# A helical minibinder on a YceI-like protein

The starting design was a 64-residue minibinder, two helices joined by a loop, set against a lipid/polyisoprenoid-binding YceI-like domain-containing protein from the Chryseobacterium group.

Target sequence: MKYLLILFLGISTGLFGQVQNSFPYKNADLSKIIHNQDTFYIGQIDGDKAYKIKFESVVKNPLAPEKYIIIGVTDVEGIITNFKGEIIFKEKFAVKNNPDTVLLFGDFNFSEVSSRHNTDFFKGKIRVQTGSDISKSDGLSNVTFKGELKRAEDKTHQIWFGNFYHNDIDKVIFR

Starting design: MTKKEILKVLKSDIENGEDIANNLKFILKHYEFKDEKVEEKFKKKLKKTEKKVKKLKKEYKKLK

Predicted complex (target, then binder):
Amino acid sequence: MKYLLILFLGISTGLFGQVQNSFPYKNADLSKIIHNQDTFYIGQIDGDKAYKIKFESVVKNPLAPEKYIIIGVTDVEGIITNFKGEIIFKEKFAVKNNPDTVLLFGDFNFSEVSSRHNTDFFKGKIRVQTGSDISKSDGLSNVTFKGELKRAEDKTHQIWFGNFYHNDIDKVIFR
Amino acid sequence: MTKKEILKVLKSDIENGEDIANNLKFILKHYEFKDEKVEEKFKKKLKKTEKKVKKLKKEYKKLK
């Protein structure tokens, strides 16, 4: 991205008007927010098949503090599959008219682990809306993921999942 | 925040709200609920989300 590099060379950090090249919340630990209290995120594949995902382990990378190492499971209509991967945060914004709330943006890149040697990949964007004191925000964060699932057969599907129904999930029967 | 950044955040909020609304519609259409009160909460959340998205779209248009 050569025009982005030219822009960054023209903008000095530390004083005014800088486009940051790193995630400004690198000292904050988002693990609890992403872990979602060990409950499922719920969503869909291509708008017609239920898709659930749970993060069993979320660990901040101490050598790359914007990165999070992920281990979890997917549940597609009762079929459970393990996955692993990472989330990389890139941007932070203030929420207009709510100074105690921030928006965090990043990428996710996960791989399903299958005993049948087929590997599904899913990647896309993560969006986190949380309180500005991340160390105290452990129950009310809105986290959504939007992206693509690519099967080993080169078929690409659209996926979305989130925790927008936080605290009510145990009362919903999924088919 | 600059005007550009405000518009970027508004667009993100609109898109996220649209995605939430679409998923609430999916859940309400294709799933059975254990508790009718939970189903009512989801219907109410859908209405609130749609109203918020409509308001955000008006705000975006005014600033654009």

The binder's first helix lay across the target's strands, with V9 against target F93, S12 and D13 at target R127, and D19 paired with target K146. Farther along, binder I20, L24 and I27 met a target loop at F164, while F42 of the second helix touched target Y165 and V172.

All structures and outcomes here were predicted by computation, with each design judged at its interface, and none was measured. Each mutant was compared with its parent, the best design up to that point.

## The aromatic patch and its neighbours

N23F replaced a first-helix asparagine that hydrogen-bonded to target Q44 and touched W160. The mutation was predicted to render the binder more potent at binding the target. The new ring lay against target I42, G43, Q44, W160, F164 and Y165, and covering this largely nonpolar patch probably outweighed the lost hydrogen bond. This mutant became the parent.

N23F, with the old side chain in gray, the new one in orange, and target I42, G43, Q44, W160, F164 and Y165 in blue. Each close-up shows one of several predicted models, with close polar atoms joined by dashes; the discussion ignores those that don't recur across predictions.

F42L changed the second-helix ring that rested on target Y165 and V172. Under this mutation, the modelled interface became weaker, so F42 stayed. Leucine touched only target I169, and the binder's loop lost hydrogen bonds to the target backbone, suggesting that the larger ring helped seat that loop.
****************************************
■ Directions for this task ■
Within the data above, how many lines include the string "Each"? Only the number is required.

■ Task solution ■
2